§ Material for this task
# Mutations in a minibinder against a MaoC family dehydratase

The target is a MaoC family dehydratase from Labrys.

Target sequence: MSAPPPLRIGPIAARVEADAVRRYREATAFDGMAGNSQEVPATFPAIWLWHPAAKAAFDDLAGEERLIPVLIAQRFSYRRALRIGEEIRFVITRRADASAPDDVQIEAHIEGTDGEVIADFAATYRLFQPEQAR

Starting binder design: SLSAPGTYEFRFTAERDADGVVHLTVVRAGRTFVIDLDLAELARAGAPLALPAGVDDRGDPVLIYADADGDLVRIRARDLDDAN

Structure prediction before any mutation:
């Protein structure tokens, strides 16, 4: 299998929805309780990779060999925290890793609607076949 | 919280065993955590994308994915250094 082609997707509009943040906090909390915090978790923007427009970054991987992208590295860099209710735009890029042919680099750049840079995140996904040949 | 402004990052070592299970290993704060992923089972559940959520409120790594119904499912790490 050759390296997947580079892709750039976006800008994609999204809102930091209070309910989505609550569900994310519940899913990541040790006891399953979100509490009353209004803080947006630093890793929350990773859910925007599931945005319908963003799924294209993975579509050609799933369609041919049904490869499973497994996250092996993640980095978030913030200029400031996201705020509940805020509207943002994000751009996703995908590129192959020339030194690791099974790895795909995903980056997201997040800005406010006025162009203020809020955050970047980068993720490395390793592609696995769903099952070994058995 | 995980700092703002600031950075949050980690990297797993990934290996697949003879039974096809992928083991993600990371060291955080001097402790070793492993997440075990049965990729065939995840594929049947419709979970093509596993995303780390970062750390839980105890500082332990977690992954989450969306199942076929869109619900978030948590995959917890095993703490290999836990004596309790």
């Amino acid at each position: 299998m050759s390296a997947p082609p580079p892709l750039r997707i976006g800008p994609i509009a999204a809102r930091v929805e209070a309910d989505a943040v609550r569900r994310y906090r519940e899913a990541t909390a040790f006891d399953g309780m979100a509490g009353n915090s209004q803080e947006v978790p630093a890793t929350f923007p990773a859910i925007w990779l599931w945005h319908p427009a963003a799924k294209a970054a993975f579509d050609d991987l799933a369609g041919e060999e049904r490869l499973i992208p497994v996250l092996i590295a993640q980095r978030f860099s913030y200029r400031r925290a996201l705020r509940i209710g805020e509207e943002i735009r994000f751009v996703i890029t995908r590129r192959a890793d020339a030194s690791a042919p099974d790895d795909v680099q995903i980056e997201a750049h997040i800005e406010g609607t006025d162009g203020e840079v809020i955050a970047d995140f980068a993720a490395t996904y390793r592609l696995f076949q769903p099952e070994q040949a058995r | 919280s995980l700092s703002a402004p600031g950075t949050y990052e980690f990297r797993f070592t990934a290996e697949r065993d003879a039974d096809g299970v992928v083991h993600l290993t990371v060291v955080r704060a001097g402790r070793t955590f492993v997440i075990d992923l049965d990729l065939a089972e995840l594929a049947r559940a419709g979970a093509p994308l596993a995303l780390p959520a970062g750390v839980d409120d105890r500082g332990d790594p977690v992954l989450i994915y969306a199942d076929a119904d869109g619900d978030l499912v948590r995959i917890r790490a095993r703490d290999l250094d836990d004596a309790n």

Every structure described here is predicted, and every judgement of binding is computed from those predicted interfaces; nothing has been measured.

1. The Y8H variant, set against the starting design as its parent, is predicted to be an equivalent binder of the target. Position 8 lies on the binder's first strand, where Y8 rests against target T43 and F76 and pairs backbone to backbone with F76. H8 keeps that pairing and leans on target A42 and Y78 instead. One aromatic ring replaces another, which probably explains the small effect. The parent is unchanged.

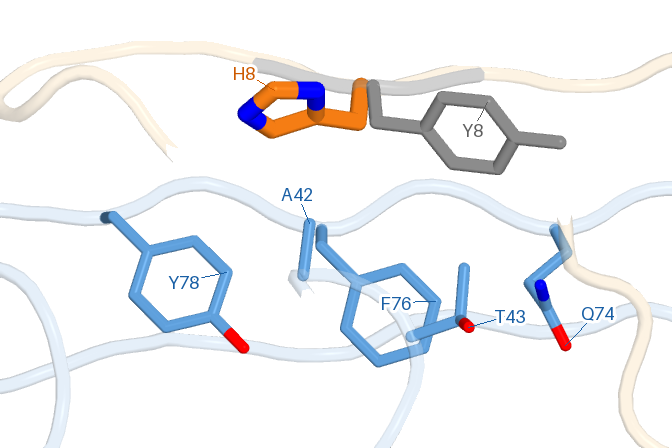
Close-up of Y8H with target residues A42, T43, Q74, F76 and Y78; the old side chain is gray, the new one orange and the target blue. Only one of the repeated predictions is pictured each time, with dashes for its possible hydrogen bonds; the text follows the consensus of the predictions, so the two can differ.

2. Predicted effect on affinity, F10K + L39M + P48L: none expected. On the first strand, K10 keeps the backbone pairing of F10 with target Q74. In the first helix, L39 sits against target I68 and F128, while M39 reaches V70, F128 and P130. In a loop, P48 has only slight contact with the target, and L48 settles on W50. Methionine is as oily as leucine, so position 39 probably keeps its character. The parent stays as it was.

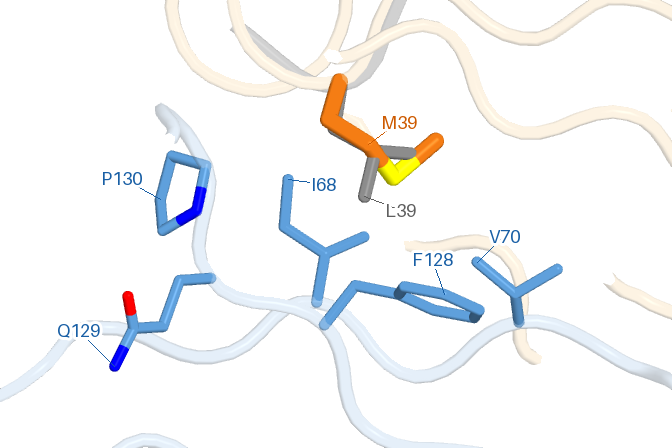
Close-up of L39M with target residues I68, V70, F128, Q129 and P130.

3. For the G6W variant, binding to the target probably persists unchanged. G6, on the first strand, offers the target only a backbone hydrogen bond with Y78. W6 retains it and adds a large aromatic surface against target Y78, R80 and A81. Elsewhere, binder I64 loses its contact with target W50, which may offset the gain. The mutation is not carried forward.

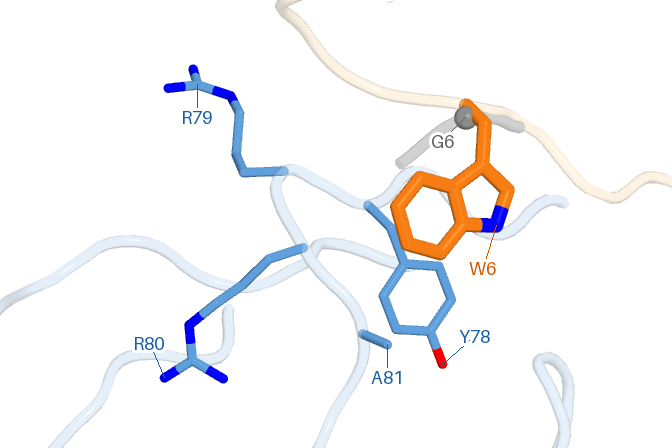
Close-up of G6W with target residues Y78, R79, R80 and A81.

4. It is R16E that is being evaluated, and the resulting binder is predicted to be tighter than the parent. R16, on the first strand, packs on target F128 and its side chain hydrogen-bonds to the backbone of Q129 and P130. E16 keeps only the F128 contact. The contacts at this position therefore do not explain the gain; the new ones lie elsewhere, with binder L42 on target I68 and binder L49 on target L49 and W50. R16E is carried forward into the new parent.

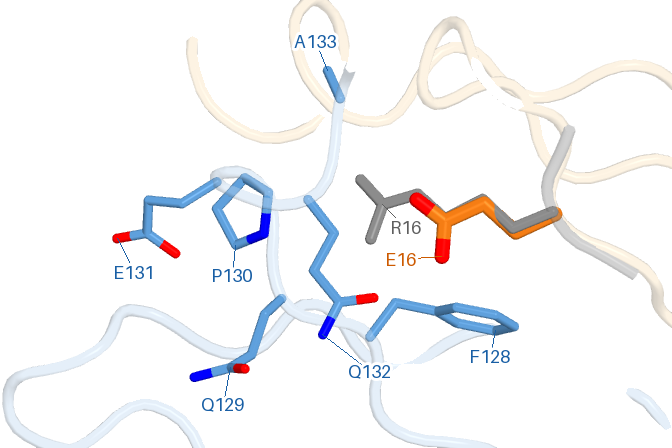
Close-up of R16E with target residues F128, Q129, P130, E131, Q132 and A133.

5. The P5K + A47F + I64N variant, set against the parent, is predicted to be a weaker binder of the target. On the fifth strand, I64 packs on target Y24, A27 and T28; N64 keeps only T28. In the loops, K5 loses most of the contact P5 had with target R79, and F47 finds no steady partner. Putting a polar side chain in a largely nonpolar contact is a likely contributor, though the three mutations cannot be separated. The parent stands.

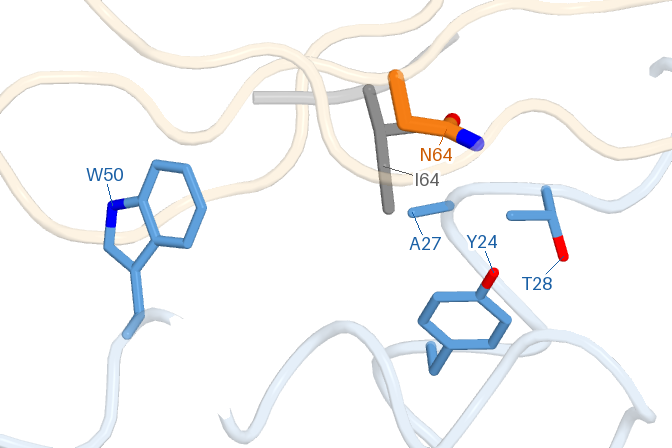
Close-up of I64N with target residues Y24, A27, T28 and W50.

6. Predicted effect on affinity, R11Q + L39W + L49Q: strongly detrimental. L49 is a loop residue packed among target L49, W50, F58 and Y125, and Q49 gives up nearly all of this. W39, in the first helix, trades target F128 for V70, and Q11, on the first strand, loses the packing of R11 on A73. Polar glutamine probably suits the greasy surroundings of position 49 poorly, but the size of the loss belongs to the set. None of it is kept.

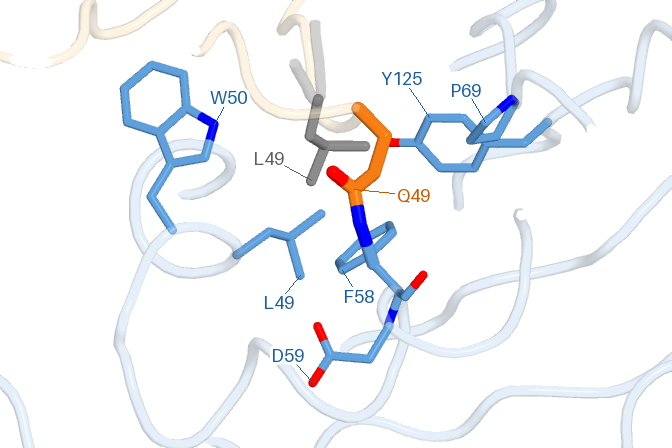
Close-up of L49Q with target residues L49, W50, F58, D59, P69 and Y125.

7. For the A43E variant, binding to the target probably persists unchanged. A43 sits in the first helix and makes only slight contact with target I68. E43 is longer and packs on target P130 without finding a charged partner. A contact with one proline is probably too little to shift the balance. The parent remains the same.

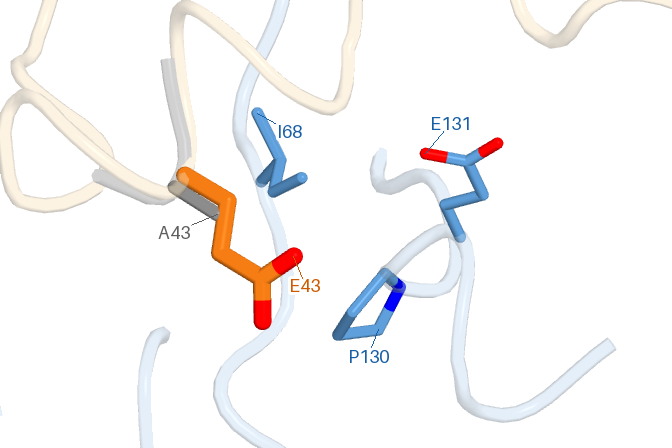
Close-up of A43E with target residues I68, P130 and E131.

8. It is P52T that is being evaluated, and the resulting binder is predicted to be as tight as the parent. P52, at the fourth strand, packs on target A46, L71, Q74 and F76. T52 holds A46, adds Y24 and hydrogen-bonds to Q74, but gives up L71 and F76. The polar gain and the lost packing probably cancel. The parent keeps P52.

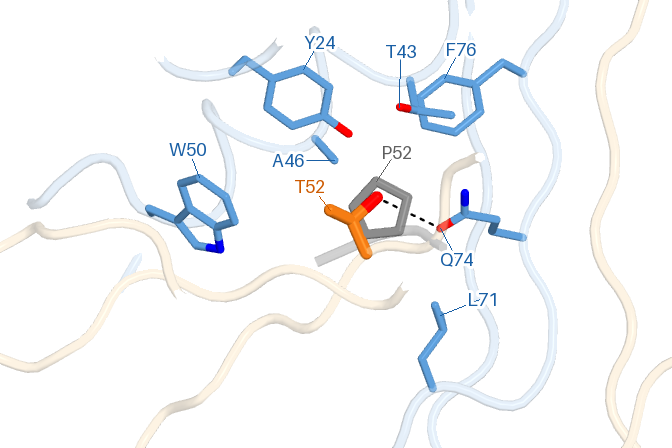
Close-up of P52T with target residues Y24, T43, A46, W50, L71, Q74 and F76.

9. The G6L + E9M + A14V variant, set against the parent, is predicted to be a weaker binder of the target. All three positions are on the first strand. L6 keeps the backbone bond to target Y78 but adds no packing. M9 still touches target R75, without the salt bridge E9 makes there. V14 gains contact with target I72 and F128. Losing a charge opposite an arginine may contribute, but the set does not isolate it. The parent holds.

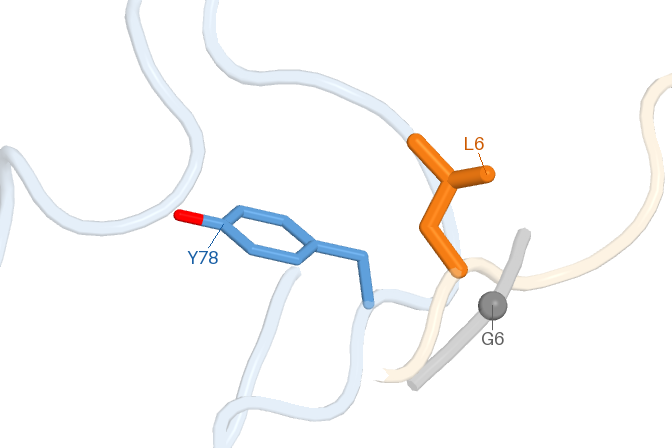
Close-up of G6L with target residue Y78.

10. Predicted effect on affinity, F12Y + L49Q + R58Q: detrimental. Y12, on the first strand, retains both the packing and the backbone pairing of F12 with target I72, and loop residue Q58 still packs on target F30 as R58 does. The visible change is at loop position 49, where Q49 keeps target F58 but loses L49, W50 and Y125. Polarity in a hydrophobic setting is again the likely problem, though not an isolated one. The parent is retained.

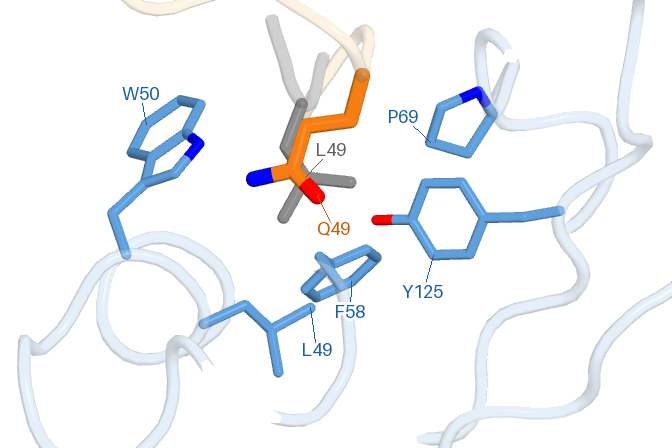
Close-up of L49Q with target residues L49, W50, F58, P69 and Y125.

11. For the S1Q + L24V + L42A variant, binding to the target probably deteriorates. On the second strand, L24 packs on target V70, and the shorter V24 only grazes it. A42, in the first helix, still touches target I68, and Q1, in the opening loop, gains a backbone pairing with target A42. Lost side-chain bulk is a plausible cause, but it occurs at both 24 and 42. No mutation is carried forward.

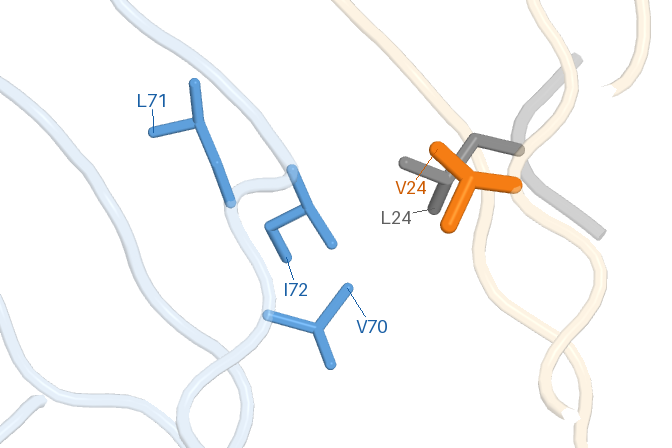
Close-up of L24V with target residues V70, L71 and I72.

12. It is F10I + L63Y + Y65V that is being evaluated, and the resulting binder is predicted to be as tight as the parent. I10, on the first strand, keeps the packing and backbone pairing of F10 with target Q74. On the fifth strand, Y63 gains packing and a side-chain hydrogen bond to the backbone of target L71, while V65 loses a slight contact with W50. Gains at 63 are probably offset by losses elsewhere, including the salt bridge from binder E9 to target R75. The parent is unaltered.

§ What you will do
Nothing but the lines from the one holding "10. Predicted effect" through the final line of the records above belongs in the answer, each retyped exactly; omit the pictures.

§ Written answer
10. Predicted effect on affinity, F12Y + L49Q + R58Q: detrimental. Y12, on the first strand, retains both the packing and the backbone pairing of F12 with target I72, and loop residue Q58 still packs on target F30 as R58 does. The visible change is at loop position 49, where Q49 keeps target F58 but loses L49, W50 and Y125. Polarity in a hydrophobic setting is again the likely problem, though not an isolated one. The parent is retained.

Close-up of L49Q with target residues L49, W50, F58, P69 and Y125.

11. For the S1Q + L24V + L42A variant, binding to the target probably deteriorates. On the second strand, L24 packs on target V70, and the shorter V24 only grazes it. A42, in the first helix, still touches target I68, and Q1, in the opening loop, gains a backbone pairing with target A42. Lost side-chain bulk is a plausible cause, but it occurs at both 24 and 42. No mutation is carried forward.

Close-up of L24V with target residues V70, L71 and I72.

12. It is F10I + L63Y + Y65V that is being evaluated, and the resulting binder is predicted to be as tight as the parent. I10, on the first strand, keeps the packing and backbone pairing of F10 with target Q74. On the fifth strand, Y63 gains packing and a side-chain hydrogen bond to the backbone of target L71, while V65 loses a slight contact with W50. Gains at 63 are probably offset by losses elsewhere, including the salt bridge from binder E9 to target R75. The parent is unaltered.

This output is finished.